第290章:そんなに怖いの、お母さん知ってる?(7)

「そんな風に飲ませてくれたら、私、嬉しいわ」電話を切った後、青木岑は真剣な眼差しで西尾聡雄を見つめて言った。

途端に、西尾聡雄の頬が真っ赤に染まった……

「ここは会社だよ。それはまずいんじゃない?」

「ここは俺の会社だし、お前は俺の妻だ。何がまずいんだ?」西尾聡雄は反問した。

青木岑は再び言葉を失った……

しょうがない、西尾様の前では、いつも簡単に負けてしまうのだ。

午後のお茶の時間は、二人でイチャイチャしながら過ごした。

青木岑の唇は、キスで少し腫れていた。ようやく西尾聡雄は彼女を解放した。

オフィスを出る時、青木岑は頭を下げて急いで歩いた。誰かに気付かれないように。

しかし、エレベーターホールで思いがけず人と出くわしてしまった……

「申し訳ありません」青木岑はすぐに謝った。

「大丈夫ですよ」笹井春奈は優雅に微笑んだ。

彼女は40分近く待っていた。社長室の重要な来客を一目見るために。

しかし青木岑を見て、少し失望した……

絶世の美人というわけでもなく、セクシーでもない。特別な点は全く見当たらなかった。

服装も普通で……清楚な顔立ちと若く見える年齢以外は、特徴がなかった。

青木岑は本来仕事に行くところだったので、家を出る時は白いシャツと黒のカジュアルパンツを着ていただけだった。黒の低めヒール、とても地味な格好。笹井春奈のような美人さんの前では、確かに目立たなかった。

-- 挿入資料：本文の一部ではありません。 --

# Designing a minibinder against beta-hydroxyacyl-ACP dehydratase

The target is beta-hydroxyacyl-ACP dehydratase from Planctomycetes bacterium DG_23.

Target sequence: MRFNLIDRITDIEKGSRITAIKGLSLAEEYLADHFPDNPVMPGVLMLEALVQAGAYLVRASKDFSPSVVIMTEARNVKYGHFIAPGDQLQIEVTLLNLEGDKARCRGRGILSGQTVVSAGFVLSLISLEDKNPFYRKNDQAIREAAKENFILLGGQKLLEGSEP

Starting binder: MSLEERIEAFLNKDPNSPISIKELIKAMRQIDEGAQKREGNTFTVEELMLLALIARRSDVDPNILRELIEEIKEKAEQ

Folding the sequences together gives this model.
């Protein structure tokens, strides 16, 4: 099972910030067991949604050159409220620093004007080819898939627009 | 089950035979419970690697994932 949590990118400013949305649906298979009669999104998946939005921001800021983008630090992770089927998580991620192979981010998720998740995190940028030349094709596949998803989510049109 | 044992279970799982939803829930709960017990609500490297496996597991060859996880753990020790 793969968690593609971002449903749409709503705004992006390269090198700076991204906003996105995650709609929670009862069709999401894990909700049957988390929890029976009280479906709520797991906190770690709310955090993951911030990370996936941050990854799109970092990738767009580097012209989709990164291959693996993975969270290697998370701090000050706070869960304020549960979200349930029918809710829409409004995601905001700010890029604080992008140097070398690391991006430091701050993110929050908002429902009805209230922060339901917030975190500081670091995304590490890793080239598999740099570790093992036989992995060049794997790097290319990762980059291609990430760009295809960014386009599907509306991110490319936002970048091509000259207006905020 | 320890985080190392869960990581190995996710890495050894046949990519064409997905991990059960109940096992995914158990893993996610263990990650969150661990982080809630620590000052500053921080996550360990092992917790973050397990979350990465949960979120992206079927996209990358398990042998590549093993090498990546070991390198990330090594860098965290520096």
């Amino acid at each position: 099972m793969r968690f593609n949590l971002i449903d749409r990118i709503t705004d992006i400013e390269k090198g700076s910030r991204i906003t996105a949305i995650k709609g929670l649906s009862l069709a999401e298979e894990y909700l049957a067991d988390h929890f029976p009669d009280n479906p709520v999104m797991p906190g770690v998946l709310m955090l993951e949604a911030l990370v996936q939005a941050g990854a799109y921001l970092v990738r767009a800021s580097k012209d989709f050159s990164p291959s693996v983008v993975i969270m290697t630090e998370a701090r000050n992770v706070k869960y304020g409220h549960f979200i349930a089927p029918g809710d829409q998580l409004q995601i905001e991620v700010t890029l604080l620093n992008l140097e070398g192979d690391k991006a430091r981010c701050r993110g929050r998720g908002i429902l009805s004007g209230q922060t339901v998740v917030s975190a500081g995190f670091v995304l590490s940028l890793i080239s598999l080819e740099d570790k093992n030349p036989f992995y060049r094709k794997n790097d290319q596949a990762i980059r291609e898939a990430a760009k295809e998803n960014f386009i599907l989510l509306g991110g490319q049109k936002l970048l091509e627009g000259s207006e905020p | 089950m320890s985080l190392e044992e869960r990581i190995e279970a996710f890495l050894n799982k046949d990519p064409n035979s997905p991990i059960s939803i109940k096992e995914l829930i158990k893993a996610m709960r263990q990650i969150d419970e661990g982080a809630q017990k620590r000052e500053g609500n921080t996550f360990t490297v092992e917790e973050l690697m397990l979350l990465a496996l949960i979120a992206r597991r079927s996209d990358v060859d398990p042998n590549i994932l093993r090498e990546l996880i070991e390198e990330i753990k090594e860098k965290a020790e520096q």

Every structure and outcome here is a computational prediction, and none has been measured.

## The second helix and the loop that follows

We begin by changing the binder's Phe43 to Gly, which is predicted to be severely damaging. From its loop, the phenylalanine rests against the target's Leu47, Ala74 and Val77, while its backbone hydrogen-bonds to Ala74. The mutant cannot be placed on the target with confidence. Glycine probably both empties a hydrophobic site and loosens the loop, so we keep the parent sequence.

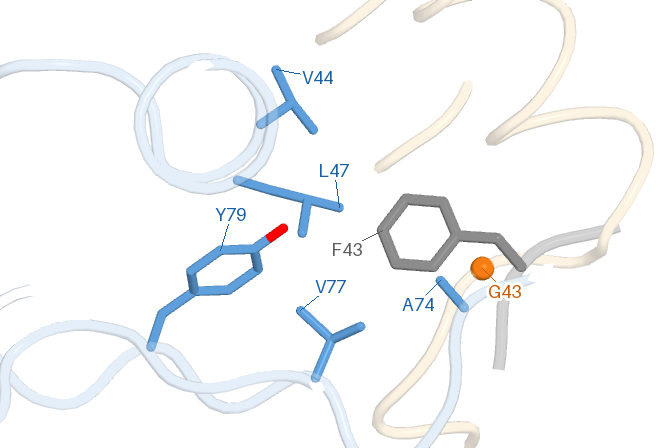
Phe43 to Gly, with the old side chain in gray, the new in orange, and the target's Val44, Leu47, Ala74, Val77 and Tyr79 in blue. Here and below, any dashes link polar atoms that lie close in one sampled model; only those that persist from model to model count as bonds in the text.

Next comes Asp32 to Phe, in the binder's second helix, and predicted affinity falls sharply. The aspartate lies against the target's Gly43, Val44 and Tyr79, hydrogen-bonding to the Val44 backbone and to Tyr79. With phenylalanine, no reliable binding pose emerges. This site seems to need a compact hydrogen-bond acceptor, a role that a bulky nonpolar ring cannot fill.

「あなたは…私たちのBOSSのお友達ですか?」笹井春奈は探るように尋ねた。

「あ…はい」青木岑は頷いた。

「前にお見かけしたことがないのですが、初めていらっしゃいましたか?」

「えっと…2回目だと思います」青木岑は一生懸命思い出そうとした。

「BOSSのアメリカのお友達ですか?」笹井春奈は、社長が帰国してから忙しすぎて新しい友人を作る時間はないはずだから、アメリカの同級生かもしれないと考えた。

「いいえ、私たちは長い付き合いなんです……」青木岑は正直に答えた。

「そうですか。それはいいですね。私たちのBOSSは素晴らしい人で、信頼できる友人ですから」

「あなた、社長のことをよくご存知なんですね?」青木岑は顔を上げて笹井春奈を見た。

彼女は馬鹿じゃない。目の前の女が並の人物ではないことを鋭く感じ取っていた。こんな無意味な質問を理由もなくするはずがない。